With fears of a double-dip recession receding, the blue-chip Dow Jones Industrial Average jumped 5.3 percent during the holiday-shortened week to end Friday at 10,198.03.
The tech-rich NASDAQ composite index gained 5 percent over the week at 2,196.45 while the Standard & Poor’s 500 index, a broader measure of the market, was up 5.4 percent to 1,077.96.
The market received a fillip from news that the number of Americans registering for unemployment benefits declined and that the IMF increased its world growth forecast.
“The new notion after this week is that the double-dip recession may not come, or if it does that it won’t be a repeat of The Great Recession,” Jon Ogg of 27/7 Wall St said.
However, he cautioned that there were still risks in stocks and earnings, as key government and private indicators showed that recovery in the world’s largest economy was slowing.
“While many companies will talk about currency and healthcare and other charges impacting the net this year, it is the top-line and the stability of revenues and spending that are likely to take precedent,” Ogg said.
Many sectors were already down 10 to 20 percent since the start of the last earnings season, he said.
The stock rally “could suddenly end” if earnings data were “even slightly disappointing,” said Frederic Dickson, chief market strategist of DA Davidson & Co.
“Our view is that we may see companies deliver mixed results versus analysts’ expectations in the upcoming earnings reporting season, with the market possibly having to digest more disappointments than seen last quarter given the sudden pause in the economy that developed in May and early June,” he said.
Analysts at IHS Global Insight, however, painted a positive earnings outlook.
“The corporate earnings momentum overall should remain solid, especially the year-over-year comparisons,” they said in a note to clients.

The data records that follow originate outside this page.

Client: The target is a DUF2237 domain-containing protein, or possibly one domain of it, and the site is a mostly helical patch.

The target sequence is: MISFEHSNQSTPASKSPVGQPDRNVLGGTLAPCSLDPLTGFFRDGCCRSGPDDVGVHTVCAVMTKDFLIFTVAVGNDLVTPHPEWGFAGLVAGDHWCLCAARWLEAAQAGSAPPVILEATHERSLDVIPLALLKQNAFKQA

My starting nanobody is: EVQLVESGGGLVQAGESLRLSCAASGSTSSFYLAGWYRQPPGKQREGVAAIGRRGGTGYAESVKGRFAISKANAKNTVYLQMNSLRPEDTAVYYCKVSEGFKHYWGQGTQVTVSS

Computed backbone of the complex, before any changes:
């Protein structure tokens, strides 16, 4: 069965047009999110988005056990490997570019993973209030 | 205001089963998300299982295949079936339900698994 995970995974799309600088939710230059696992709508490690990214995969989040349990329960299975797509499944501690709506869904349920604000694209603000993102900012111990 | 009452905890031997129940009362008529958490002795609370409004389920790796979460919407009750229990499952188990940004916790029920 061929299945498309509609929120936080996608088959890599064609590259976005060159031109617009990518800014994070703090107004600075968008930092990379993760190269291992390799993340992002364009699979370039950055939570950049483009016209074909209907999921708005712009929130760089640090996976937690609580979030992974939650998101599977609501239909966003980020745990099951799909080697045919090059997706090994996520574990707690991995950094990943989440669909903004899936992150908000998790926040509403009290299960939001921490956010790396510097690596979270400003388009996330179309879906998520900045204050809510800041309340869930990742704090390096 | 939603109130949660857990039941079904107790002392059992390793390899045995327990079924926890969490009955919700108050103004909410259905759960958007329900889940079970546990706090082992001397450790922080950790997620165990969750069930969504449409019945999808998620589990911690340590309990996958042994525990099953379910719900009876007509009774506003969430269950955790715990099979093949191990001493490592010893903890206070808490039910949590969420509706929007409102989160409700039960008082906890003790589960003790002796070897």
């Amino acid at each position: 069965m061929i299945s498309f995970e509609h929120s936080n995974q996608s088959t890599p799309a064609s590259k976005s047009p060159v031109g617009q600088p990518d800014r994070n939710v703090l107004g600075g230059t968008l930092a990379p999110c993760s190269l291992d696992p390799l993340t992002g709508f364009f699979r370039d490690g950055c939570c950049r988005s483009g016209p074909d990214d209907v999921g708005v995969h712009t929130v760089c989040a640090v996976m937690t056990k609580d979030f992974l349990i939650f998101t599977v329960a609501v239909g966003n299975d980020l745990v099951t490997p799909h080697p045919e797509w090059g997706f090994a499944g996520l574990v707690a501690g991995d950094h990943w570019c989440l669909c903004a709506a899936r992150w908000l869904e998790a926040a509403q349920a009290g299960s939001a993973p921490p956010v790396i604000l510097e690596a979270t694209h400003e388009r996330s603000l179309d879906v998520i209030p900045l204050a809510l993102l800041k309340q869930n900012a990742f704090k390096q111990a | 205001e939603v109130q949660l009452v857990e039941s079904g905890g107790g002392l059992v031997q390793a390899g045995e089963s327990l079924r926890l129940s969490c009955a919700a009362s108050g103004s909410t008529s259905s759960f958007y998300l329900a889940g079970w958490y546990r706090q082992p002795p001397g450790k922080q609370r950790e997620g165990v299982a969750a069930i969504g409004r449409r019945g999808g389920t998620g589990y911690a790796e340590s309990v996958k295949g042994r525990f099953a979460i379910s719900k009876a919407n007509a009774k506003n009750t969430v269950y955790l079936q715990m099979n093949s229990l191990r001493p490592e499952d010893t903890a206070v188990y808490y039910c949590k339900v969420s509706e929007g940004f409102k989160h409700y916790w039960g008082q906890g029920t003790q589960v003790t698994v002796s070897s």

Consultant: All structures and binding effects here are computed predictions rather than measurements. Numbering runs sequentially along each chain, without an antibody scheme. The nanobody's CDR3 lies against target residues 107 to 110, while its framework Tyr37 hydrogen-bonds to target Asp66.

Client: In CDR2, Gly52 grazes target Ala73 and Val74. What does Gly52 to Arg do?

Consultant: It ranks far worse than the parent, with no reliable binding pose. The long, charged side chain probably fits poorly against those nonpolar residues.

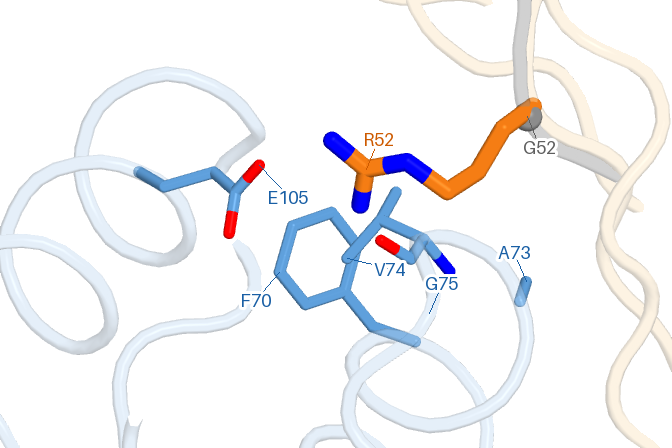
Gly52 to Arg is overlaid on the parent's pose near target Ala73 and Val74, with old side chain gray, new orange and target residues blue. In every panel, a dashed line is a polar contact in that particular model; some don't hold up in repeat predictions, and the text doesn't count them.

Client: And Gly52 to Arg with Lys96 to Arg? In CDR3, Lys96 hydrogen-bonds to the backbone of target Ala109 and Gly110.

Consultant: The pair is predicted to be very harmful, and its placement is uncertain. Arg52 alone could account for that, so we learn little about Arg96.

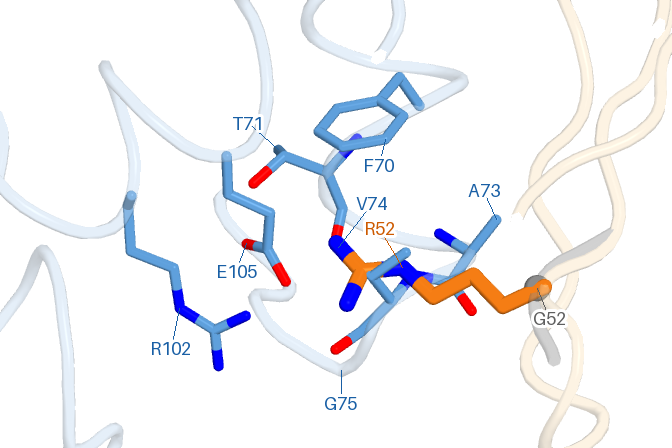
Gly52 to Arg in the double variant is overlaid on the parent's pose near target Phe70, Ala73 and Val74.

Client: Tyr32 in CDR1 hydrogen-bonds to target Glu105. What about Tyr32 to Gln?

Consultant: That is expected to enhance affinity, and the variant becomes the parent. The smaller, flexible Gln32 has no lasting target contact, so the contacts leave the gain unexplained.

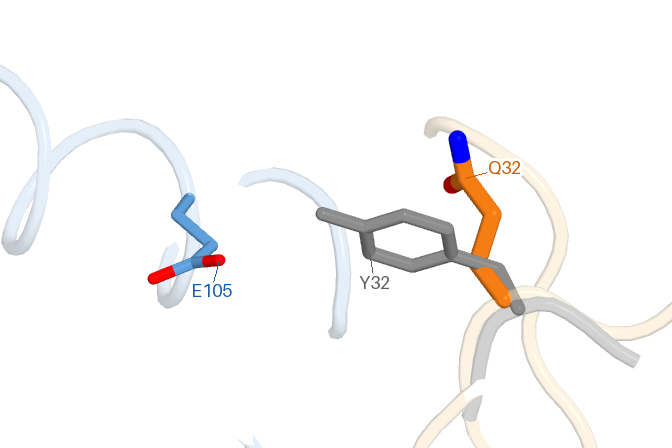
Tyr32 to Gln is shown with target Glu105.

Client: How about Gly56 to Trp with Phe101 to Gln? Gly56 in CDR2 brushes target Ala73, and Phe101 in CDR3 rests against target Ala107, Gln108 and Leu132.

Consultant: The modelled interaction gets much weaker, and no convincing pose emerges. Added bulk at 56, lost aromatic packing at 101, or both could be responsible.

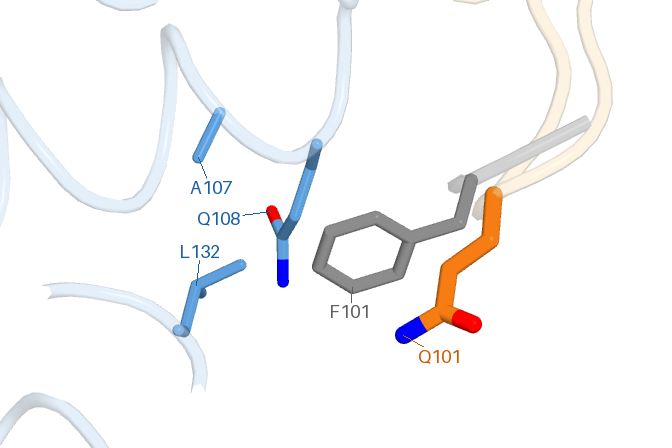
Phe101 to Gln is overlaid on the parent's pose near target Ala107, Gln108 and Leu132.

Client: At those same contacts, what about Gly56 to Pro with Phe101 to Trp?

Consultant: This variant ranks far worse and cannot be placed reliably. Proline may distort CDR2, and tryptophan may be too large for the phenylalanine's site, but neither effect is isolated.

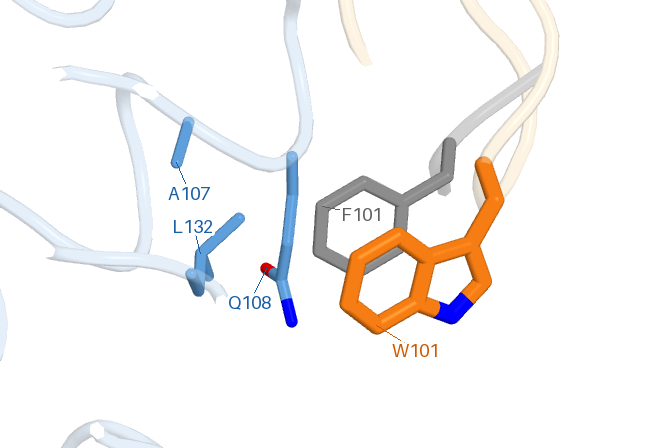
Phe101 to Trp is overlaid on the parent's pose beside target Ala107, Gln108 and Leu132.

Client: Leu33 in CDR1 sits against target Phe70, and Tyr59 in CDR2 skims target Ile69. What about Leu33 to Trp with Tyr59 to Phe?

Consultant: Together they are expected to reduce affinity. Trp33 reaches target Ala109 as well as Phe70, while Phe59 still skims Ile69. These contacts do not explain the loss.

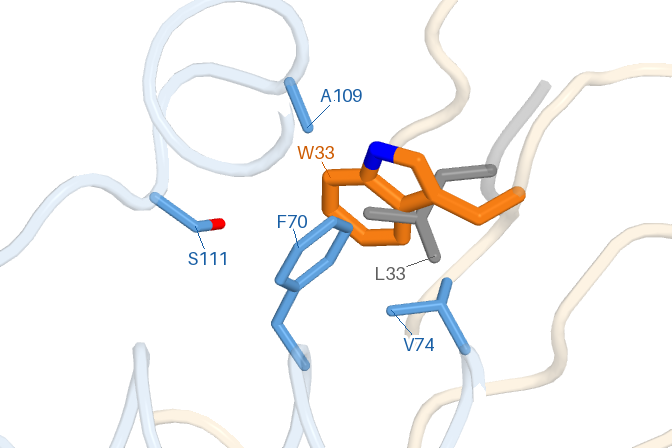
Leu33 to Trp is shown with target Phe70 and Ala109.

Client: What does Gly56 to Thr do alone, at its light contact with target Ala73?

There are also some signals that the loan charge-offs in the banking sector might be close to cresting, they said.
“That rite of passage for the banking sector, when it comes, will be a watershed for the current cyclical recovery,” the analysts said.
Generally, the economic tea leaves the coming week will point to a pending mid-cycle slowdown in growth, as last month’s retail sales and industrial production are expected to peel back, the analysts said. Traders will also be closely monitoring the US Federal Reserve’s release on Wednesday of the minutes from last month’s meeting of its policy-making body.
There were no changes to interest rates at the meeting, but the Fed downgraded its assessment of the economy stating that financial market conditions were “less supportive” of economic growth amid the debt crisis in Europe, analysts at Charles Schwab & Co said.
As stocks jumped the past week, bonds plunged. The yield on the 10-year Treasury bond rose to 3.056 percent from 2.979 percent last week while that on the 30-year bond climbed to 4.040 percent from 3.941 previously. Bond prices and yields move in opposite directions.